二人相隔不足五米,這就是一場面對面的互射,十幾發子彈瞬間傾瀉完畢,手槍空倉掛機,纖薄的車殼被打得千瘡百孔,碎玻璃撒了一地。
陸離並沒有傻站著和疤哥互射,而是躲在了屍體後面,擋住了大部分子彈,陸離只是手臂和腿部被流彈擦傷。
相比陸離,疤哥卻沒有那麼幸運,他中了三槍,一顆子彈進入肺葉,此刻正躺在地上吐血沫子。
陸離從車上下來,那個長發遮面的男子正站在不遠處,冷冷的盯著他。
湘南漢子被殺后,長發男就站在遠處靜靜地觀看,直到疤哥被打死,他也沒有出手的意思。
長發男和這三個殺手並不認識,而是被老闆臨時拼湊起來的一支小隊,目標就是擊殺陸離。
這三個人是刀頭舔血的悍匪,每人至少背著兩條人命,對於普通人來說,他們是極度危險的人物,可在長發男眼中,他們不過是螻蟻般的存在,不屑於跟他們為伍。

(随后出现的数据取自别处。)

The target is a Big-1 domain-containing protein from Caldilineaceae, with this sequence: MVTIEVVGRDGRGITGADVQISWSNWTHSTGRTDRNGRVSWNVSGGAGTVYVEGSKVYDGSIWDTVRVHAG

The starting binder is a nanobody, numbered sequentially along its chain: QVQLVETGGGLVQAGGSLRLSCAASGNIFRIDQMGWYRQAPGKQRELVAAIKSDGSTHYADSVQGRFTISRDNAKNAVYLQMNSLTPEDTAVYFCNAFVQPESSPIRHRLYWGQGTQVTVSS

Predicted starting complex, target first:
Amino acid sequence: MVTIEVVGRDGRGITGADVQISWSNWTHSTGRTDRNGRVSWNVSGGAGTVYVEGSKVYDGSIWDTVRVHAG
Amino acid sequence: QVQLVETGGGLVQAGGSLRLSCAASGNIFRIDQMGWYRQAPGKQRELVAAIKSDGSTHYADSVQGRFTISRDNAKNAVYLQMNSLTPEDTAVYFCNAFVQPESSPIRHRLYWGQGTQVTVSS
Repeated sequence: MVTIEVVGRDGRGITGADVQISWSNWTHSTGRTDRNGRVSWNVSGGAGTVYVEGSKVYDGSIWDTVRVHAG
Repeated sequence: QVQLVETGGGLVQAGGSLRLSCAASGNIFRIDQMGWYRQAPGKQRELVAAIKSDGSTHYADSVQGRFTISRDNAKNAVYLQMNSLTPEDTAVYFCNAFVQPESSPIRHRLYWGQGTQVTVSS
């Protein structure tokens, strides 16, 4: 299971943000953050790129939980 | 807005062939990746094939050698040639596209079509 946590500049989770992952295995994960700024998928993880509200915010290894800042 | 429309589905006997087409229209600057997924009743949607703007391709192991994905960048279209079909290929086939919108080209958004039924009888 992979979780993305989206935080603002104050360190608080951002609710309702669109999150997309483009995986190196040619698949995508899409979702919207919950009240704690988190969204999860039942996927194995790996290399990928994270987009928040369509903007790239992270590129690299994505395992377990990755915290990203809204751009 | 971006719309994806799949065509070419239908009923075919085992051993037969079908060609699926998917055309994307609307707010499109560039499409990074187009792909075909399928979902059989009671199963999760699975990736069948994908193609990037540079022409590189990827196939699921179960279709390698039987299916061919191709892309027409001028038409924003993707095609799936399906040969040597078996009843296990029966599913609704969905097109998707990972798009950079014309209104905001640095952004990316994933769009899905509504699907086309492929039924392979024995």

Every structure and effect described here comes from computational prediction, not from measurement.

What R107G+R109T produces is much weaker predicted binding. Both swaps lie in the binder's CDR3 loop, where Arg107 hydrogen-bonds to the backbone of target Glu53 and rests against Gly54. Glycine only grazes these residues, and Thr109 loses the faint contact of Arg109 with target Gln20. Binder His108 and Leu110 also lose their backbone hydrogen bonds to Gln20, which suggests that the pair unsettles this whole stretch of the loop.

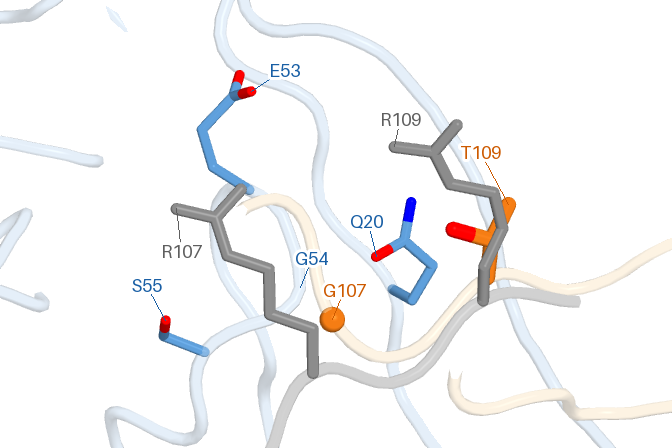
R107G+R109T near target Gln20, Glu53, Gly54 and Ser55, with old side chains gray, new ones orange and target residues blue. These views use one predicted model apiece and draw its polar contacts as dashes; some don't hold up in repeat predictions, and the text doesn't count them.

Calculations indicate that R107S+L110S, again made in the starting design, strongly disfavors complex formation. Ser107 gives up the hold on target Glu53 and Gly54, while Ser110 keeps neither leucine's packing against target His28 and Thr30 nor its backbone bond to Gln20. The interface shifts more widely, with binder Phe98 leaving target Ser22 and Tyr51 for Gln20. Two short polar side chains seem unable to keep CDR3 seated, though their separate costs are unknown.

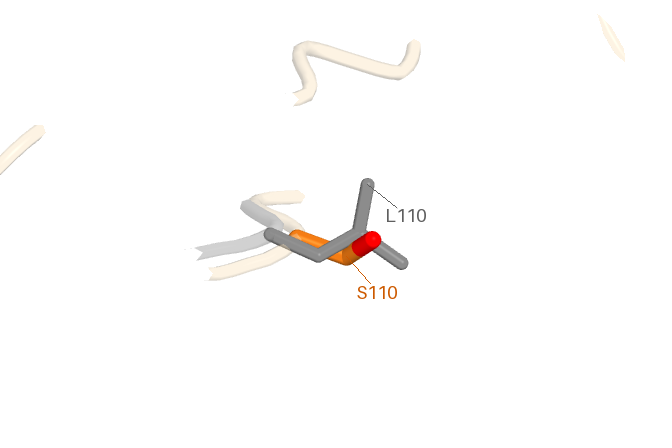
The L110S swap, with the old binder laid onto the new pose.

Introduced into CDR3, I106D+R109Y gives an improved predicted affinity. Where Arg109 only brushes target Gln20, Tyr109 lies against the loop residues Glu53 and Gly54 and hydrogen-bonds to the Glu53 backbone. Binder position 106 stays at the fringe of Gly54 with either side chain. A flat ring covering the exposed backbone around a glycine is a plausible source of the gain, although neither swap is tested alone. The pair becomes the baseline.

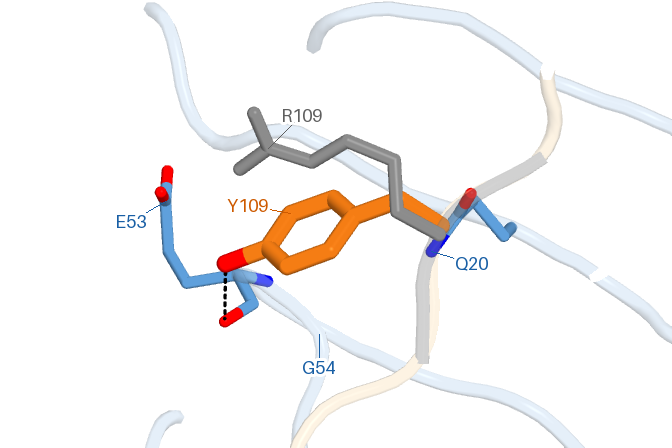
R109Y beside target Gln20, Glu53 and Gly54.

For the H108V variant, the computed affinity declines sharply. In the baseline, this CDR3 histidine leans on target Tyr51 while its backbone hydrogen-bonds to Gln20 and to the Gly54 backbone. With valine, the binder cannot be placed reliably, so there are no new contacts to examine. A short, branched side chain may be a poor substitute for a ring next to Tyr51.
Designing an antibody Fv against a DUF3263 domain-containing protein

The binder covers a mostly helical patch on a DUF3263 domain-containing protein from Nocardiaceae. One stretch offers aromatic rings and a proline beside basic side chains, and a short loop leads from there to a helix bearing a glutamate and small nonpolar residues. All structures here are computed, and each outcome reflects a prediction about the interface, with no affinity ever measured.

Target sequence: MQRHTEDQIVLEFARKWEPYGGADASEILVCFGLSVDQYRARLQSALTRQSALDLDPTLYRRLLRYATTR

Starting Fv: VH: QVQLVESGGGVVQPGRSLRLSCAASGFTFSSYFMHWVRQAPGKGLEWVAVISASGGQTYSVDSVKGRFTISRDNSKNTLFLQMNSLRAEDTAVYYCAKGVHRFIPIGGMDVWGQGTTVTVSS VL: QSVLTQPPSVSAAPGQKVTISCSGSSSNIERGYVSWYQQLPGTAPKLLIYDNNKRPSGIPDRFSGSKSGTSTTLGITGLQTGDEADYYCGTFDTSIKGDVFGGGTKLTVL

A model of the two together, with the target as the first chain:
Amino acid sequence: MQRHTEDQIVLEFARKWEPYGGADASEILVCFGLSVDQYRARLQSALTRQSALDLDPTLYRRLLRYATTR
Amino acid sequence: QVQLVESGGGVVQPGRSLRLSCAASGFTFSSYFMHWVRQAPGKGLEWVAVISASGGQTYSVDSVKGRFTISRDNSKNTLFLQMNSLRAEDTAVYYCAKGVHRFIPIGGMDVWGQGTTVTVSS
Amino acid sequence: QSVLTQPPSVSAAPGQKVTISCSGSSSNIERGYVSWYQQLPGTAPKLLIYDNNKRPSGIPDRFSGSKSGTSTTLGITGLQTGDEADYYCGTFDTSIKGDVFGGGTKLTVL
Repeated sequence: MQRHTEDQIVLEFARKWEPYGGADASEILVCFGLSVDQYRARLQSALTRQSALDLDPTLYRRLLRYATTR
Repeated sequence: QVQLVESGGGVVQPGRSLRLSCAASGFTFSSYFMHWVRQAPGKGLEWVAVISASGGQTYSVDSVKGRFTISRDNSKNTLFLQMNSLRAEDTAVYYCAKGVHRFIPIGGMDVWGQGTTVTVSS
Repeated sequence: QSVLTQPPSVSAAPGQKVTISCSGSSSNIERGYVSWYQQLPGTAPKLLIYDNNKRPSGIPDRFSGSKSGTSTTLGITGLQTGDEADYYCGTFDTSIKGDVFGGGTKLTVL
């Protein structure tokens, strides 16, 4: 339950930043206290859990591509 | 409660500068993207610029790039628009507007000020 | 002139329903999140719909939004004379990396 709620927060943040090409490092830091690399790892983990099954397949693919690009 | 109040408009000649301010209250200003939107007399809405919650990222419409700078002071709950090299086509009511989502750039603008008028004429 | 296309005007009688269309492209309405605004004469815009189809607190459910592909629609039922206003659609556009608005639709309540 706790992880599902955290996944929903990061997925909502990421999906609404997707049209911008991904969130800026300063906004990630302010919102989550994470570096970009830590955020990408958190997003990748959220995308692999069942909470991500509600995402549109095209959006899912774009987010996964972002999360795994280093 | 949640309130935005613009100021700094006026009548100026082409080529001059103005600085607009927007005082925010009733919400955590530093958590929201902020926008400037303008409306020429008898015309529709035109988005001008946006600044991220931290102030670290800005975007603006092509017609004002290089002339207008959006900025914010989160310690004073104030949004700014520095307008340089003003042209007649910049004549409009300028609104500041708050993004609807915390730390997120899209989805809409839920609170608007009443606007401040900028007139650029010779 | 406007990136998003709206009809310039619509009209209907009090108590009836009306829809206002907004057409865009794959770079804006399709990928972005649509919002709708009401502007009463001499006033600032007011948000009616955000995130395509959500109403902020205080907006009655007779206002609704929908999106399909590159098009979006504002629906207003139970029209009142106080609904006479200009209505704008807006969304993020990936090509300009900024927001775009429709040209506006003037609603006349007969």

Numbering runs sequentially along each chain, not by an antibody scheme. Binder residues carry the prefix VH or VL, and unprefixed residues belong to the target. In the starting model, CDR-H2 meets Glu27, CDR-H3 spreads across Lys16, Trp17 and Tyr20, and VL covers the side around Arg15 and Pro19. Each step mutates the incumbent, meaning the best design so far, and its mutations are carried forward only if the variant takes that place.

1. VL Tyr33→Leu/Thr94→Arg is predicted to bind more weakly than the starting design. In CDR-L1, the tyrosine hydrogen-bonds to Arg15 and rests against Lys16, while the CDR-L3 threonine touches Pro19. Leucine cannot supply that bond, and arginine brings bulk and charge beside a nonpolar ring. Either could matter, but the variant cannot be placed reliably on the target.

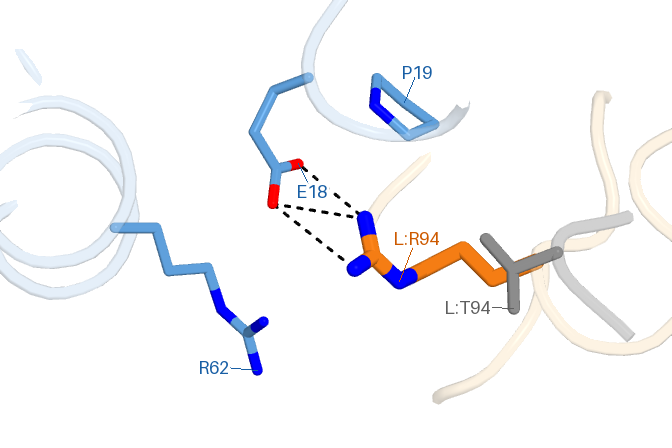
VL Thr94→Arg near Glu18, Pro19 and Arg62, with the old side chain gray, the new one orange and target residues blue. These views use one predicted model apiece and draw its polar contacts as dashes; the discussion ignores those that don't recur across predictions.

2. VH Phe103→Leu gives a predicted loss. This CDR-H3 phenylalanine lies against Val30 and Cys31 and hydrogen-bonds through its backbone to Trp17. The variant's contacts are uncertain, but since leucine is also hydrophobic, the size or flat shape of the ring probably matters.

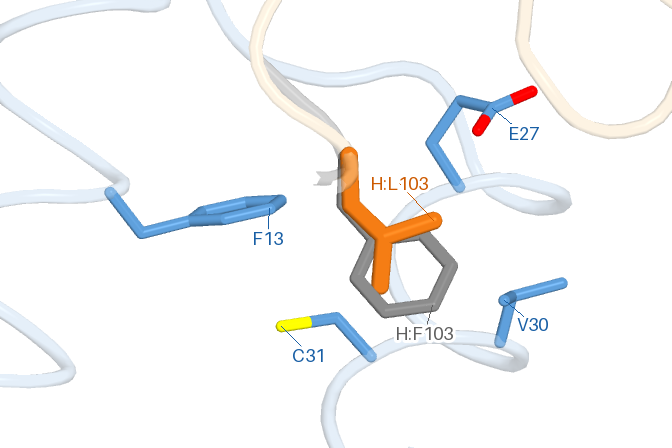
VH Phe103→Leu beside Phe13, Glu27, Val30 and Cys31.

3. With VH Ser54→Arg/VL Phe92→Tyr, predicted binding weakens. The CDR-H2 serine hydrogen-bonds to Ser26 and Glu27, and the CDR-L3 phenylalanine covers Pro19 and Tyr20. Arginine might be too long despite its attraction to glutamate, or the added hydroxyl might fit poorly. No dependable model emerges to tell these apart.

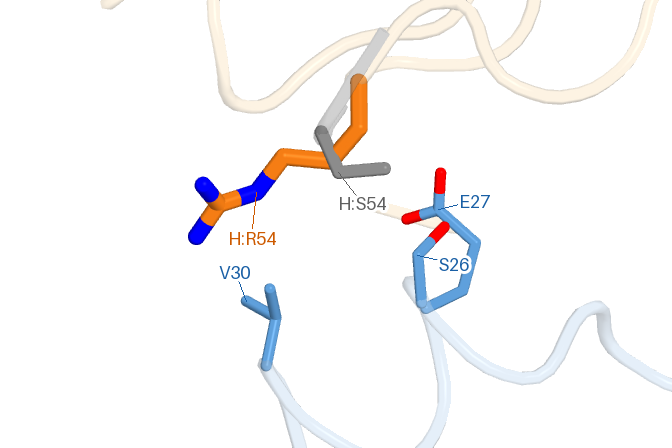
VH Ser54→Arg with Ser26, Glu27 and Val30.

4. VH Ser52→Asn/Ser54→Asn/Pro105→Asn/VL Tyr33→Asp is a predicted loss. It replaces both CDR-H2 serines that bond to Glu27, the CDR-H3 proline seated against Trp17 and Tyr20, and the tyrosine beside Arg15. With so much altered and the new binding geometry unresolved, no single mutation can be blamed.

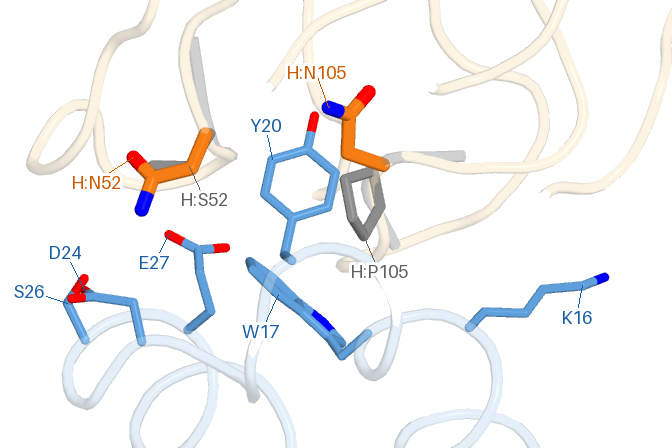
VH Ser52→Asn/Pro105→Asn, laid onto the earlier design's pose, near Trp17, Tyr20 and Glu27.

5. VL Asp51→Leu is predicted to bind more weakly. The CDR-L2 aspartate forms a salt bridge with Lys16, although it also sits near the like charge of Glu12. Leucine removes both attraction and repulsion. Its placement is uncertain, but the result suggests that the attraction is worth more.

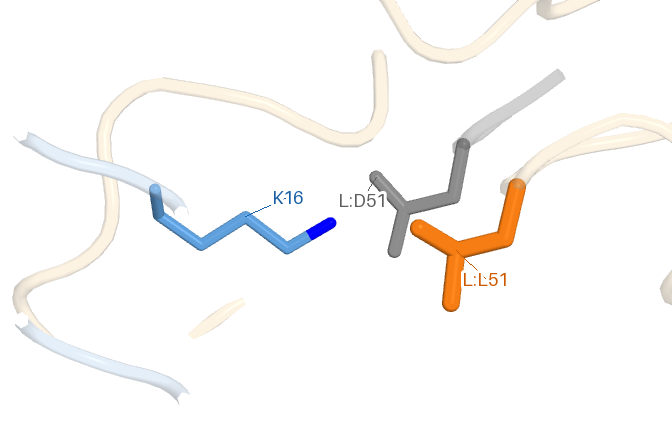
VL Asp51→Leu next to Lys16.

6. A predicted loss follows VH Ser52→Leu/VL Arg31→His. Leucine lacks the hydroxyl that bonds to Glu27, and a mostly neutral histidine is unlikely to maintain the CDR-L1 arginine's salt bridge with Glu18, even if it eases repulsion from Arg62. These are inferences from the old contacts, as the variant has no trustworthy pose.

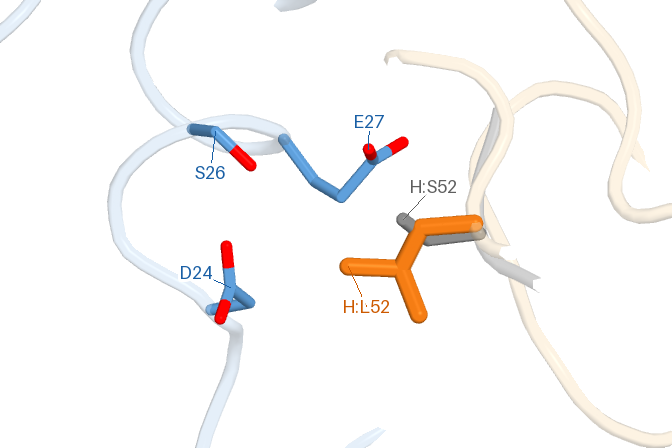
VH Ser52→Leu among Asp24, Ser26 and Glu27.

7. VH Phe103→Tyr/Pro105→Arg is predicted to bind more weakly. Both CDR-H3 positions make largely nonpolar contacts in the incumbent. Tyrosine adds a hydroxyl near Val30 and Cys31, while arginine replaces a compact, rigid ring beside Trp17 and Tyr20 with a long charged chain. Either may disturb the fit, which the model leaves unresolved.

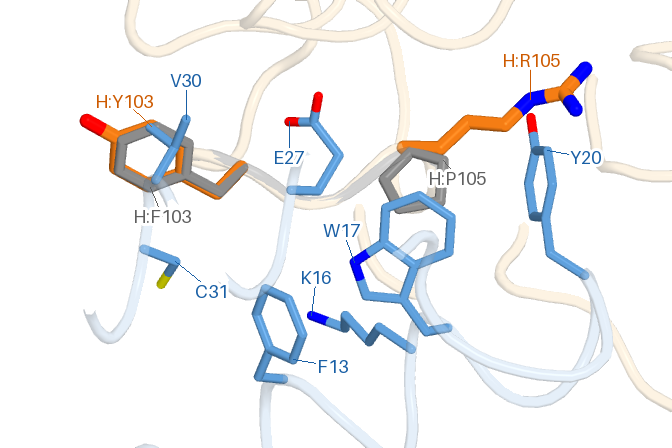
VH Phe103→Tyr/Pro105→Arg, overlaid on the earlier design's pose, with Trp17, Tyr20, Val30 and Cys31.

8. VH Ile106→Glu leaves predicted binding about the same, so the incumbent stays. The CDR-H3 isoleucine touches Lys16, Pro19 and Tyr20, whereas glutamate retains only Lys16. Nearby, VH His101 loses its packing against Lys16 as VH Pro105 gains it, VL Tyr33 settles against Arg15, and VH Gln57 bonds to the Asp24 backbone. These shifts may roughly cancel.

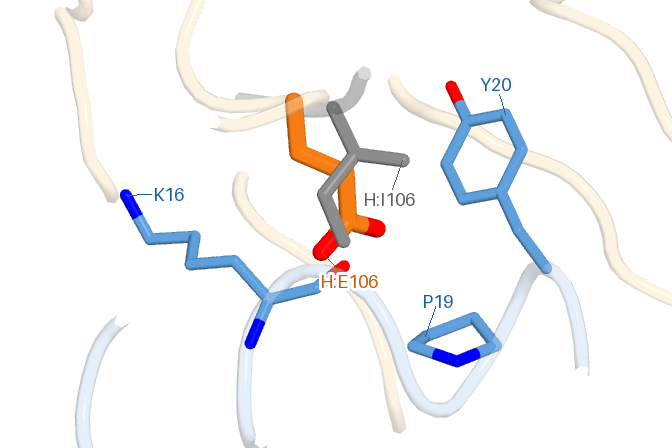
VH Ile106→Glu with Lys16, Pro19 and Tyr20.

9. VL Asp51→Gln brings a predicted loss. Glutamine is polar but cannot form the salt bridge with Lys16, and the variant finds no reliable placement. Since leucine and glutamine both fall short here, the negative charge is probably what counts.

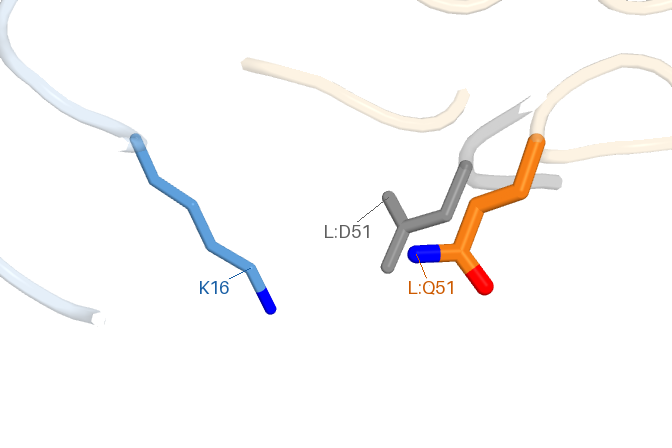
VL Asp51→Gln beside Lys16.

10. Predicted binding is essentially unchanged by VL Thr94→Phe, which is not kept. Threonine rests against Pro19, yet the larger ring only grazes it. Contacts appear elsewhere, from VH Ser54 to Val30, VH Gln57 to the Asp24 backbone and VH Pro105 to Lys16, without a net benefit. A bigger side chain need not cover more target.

如今三人被反殺,這次的功勞全都歸長發男所有,四份錢全部落在他一人的口袋。
天際悶雷滾滾,山雨欲來風滿樓,狂風捲起亂草,刮過這片荒地,空氣變得涼爽,可陸離鬢角流淌出細密的汗珠。
剛才和三個悍匪廝殺,他都沒有如此緊張,這個冷靜的可怕的長發男,給他一股無法名狀的壓迫感。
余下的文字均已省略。